Thursday, April 3, 2014

Day 22: to Pieros

Notable things about today: it's the first day I've gone without any compeed (blister plasters); we're under 200k from Santiago; I left my 'coon hunter hat somewhere; Gary left his gloves somewhere; most things I own are now distinctly drier than when I put them on this morning.

We woke to a beautiful brooding dawn in the mountains, and only light drizzle. After a couple of hours of downhill, we stopped for a full cooked breakfast in the very attractive stone town of Molinaseca. Then a drink stop opposite the most magnificent Knights Templar castle in Ponferrada. Ponferrada was actually lovely, and is the last real city before Santiago. It also seems to have the worst signposting I've seen yet - on both the ways in and out it repeatedly signed multiple arrowed options... Not helpful when they then peter out. I'd spent a lot of the day feeling slightly lost and that is the first time that's the case.

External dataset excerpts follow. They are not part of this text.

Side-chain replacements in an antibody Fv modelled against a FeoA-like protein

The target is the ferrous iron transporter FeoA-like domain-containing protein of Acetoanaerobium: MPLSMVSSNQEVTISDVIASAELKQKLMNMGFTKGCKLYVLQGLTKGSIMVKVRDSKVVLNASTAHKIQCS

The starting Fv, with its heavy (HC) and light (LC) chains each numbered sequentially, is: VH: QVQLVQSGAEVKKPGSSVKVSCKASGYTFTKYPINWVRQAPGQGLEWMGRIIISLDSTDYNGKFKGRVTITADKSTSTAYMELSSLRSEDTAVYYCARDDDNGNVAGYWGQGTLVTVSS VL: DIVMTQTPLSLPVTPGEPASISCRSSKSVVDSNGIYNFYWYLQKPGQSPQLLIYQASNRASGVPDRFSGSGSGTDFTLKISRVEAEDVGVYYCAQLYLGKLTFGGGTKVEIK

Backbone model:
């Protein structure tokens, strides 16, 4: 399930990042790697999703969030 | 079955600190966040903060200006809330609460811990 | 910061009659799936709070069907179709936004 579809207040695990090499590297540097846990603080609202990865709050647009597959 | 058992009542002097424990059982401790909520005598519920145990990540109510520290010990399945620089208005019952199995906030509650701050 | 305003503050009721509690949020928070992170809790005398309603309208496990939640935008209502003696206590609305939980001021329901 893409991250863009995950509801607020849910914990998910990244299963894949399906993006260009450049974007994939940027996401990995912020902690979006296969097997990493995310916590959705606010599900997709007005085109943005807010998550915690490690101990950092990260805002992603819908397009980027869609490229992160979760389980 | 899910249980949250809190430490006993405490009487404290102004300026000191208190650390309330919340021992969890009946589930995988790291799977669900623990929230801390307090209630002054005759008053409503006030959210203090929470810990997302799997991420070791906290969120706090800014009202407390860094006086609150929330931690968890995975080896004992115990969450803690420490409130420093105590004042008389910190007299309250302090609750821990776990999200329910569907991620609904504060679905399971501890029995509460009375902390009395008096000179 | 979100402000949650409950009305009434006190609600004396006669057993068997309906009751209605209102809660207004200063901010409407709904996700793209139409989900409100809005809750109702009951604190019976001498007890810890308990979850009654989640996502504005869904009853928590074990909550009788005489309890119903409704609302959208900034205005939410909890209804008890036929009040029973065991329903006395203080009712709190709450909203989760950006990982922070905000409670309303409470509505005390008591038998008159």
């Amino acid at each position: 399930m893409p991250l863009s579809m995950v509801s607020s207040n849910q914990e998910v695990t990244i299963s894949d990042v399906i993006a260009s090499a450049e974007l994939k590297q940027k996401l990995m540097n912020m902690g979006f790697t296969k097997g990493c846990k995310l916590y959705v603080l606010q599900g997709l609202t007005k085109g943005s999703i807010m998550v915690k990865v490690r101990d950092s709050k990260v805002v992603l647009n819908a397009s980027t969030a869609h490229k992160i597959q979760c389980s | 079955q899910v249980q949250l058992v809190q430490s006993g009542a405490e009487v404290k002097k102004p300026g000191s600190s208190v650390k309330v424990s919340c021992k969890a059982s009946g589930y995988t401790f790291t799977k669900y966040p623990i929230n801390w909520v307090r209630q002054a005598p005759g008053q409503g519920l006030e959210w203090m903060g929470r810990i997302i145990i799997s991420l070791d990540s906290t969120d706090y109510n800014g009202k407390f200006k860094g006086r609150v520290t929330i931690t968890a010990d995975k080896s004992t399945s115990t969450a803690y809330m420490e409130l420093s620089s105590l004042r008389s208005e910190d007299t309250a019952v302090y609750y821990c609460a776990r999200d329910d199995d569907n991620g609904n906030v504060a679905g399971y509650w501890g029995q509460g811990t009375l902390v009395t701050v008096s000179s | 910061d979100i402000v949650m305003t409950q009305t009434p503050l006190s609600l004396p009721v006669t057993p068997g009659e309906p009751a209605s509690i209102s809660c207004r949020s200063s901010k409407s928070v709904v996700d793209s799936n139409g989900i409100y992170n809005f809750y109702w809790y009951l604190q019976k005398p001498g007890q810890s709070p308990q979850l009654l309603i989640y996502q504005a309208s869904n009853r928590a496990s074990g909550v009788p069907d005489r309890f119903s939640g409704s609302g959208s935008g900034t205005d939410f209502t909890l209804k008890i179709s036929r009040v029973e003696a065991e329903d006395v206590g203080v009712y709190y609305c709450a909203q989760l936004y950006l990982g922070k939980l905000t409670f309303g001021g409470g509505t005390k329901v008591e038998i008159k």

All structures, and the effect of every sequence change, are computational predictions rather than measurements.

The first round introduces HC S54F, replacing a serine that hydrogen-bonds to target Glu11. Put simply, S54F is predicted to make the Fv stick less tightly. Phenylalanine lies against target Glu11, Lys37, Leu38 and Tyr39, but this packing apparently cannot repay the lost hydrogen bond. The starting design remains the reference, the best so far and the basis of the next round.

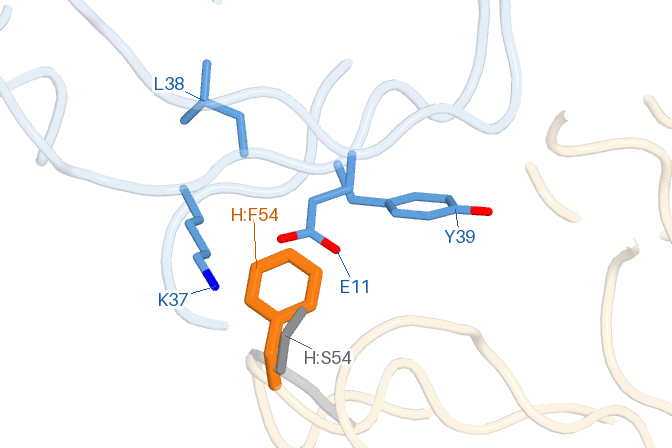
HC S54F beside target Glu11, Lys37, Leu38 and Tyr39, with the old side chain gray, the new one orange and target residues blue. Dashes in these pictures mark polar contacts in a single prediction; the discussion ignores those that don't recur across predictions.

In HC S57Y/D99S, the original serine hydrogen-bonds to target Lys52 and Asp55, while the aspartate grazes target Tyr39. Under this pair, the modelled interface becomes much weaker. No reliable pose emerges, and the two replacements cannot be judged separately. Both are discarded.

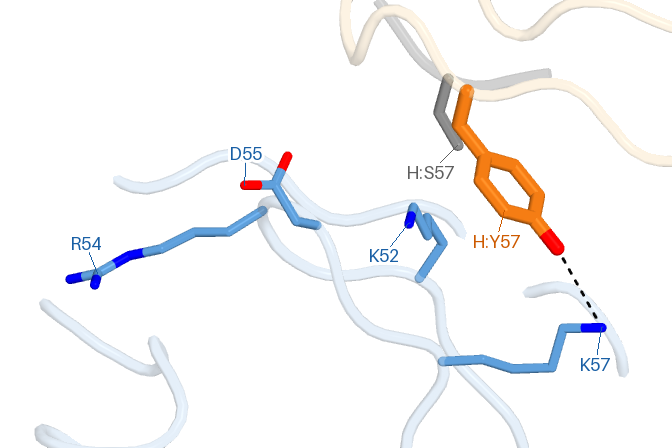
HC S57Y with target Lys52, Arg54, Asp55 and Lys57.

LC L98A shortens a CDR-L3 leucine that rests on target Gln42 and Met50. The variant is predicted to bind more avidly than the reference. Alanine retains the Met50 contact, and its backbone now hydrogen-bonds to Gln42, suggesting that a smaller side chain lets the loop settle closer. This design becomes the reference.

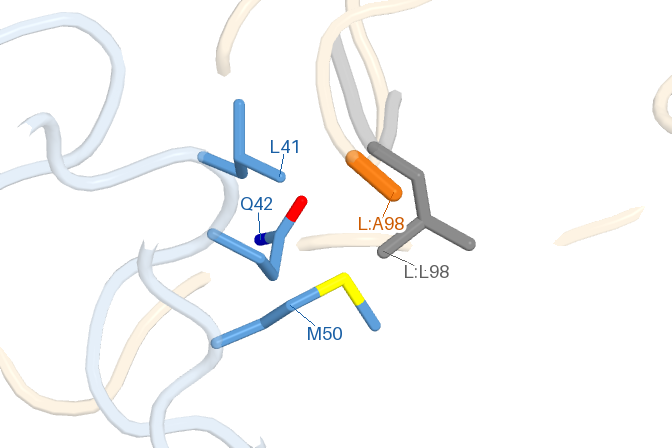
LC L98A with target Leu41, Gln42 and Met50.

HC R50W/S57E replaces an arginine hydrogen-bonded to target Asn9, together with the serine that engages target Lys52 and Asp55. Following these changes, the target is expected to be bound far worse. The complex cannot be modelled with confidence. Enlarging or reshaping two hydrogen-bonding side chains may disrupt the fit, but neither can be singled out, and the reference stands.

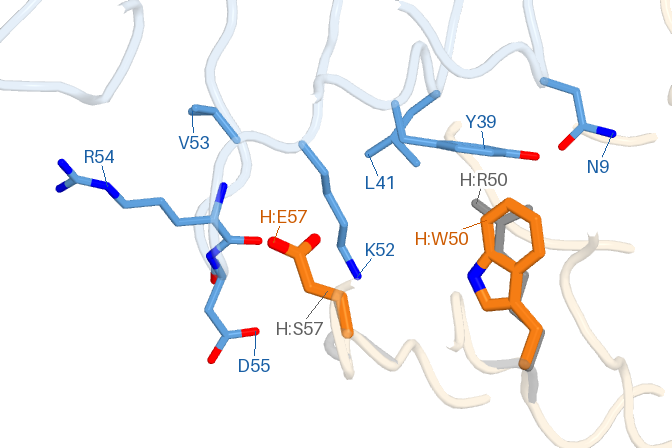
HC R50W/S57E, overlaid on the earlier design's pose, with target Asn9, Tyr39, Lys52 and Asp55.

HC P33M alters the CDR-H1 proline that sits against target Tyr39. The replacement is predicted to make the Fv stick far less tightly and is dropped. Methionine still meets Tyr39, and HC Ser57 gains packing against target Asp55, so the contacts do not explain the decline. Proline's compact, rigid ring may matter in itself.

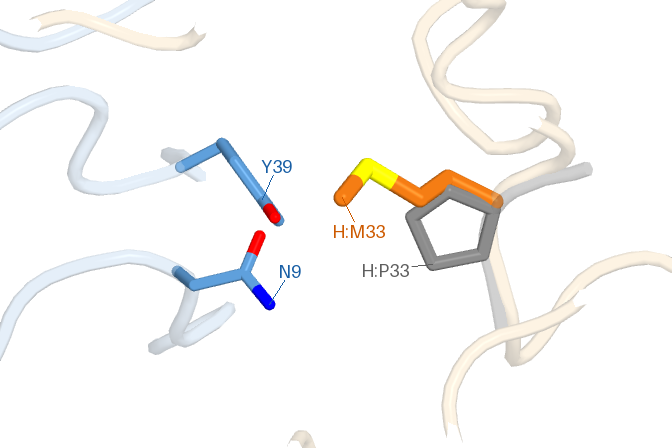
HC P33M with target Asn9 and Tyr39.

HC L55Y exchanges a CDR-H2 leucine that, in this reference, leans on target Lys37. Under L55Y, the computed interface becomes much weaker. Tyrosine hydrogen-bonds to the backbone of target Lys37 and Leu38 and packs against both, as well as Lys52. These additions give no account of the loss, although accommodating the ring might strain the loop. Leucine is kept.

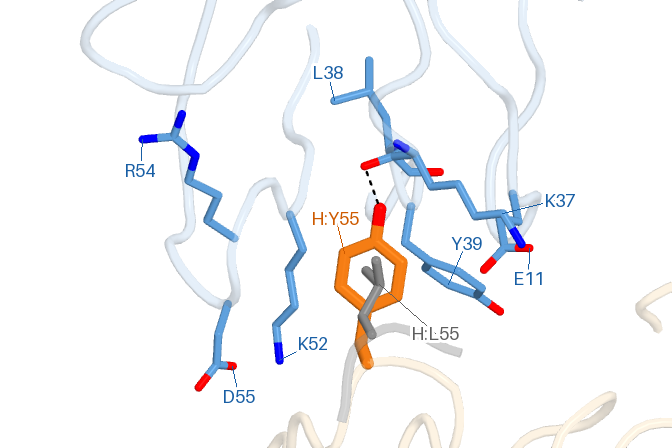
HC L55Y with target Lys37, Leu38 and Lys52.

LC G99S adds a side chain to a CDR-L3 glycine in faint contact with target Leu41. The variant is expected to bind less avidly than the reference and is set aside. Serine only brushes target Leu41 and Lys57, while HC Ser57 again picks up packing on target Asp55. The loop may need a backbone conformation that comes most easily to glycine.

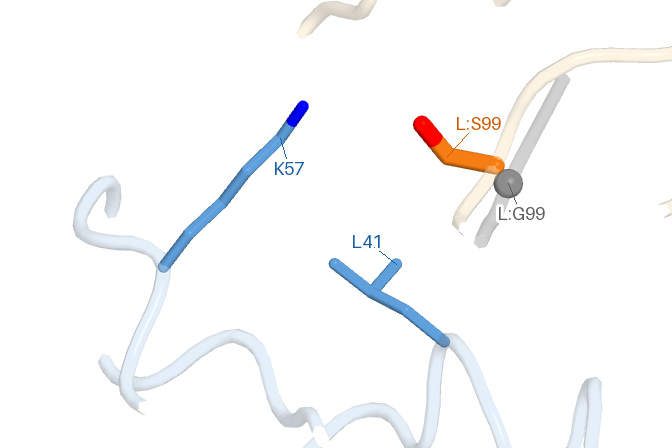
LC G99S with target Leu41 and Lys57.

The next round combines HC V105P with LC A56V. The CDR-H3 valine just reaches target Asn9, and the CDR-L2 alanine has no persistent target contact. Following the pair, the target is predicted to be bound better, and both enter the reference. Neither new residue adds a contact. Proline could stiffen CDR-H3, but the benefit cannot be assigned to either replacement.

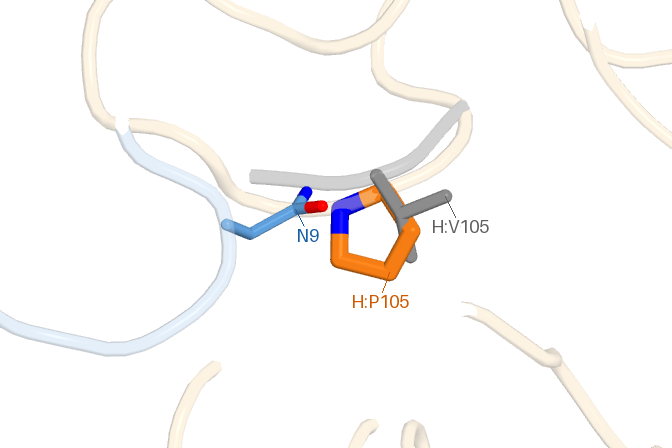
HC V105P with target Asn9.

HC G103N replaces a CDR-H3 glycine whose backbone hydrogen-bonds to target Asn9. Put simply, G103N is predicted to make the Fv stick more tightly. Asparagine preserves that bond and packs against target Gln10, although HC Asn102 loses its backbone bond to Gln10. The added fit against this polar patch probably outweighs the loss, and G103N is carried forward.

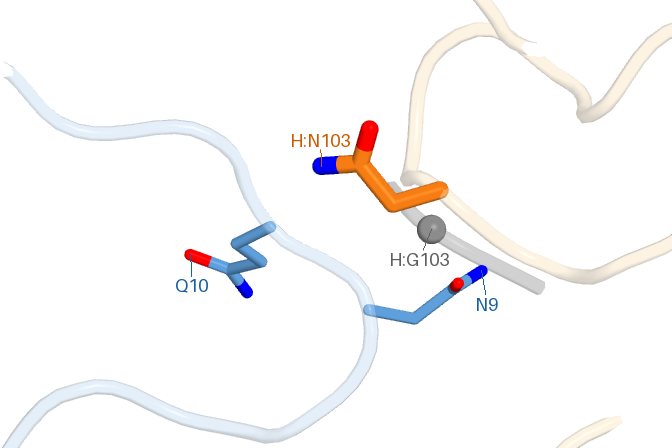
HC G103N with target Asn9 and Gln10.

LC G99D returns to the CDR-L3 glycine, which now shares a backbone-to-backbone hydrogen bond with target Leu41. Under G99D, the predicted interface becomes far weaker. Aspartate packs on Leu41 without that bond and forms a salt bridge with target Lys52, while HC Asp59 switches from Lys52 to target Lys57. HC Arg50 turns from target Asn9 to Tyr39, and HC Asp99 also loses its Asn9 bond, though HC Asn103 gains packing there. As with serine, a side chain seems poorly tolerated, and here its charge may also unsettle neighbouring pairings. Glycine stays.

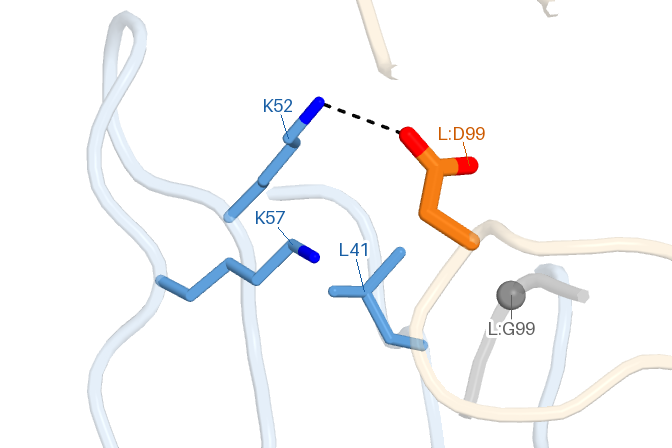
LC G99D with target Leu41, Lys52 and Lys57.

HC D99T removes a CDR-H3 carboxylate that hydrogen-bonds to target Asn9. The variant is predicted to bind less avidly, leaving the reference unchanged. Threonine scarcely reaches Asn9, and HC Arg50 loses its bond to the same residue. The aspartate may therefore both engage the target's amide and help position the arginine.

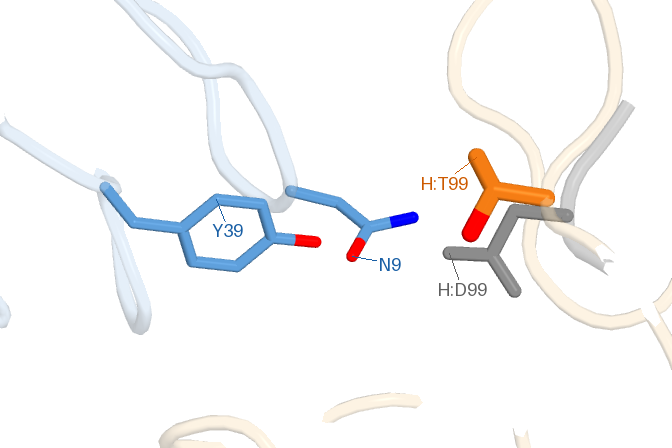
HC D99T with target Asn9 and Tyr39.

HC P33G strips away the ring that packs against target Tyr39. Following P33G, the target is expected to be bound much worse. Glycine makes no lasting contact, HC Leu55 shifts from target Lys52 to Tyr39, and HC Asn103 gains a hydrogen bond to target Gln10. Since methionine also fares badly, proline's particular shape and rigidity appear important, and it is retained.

Ponferrada's suburbs - in the form of little commuter villages - went on all afternoon. This is a pretty rolling wine region called La Bierza, it apparently has a special microclimate that I guess is caused by mountains all around. We stopped for a wine-and-pinxto break after Cacabelos (another lovely old stone town). At 1.5 euros for a glass of wine and a slice of pie it seemed rude not to. The temperature had really got up this afternoon so it was uncomfortably sweltering in full waterproofs when the sun shone (and unpleasantly wetting without when it showered). 

Our lodgings tonight are at another eco/veggie place. Other inhabitants are so far rather old but peaceful. I'm on the top bunk which is eight foot up - there had better not be too much wine for me! It seems nice and dry after the last two nights, both of which were cold clammy rooms before 10 or so drenched pilgrims showered and then laid out all their wet gear. Last night also contained some of the craziest pilgrim characters including an astonishing old German couple in their 70s who were walking in cut-off trousers and ponchos in yesterday's storm. At about 6pm the lady came into the albergue saying that her husband was stuck 2km up the road and couldn't walk any further. There's also a young German man who sleeps on the floor (fighting with nuns to do so), prays for a long time in the morning, and had a row in a shop yesterday because, having sold him a packet of spaghetti for 95 cents they wouldn't then let him cook it in their kitchen! A strange and rather troubled soul.

Tomorrow is into the last big set of hills and better weather is rumoured. 

Update: Gary's such a hero - he just walked back and found my hat where I had dropped it. Reunited again!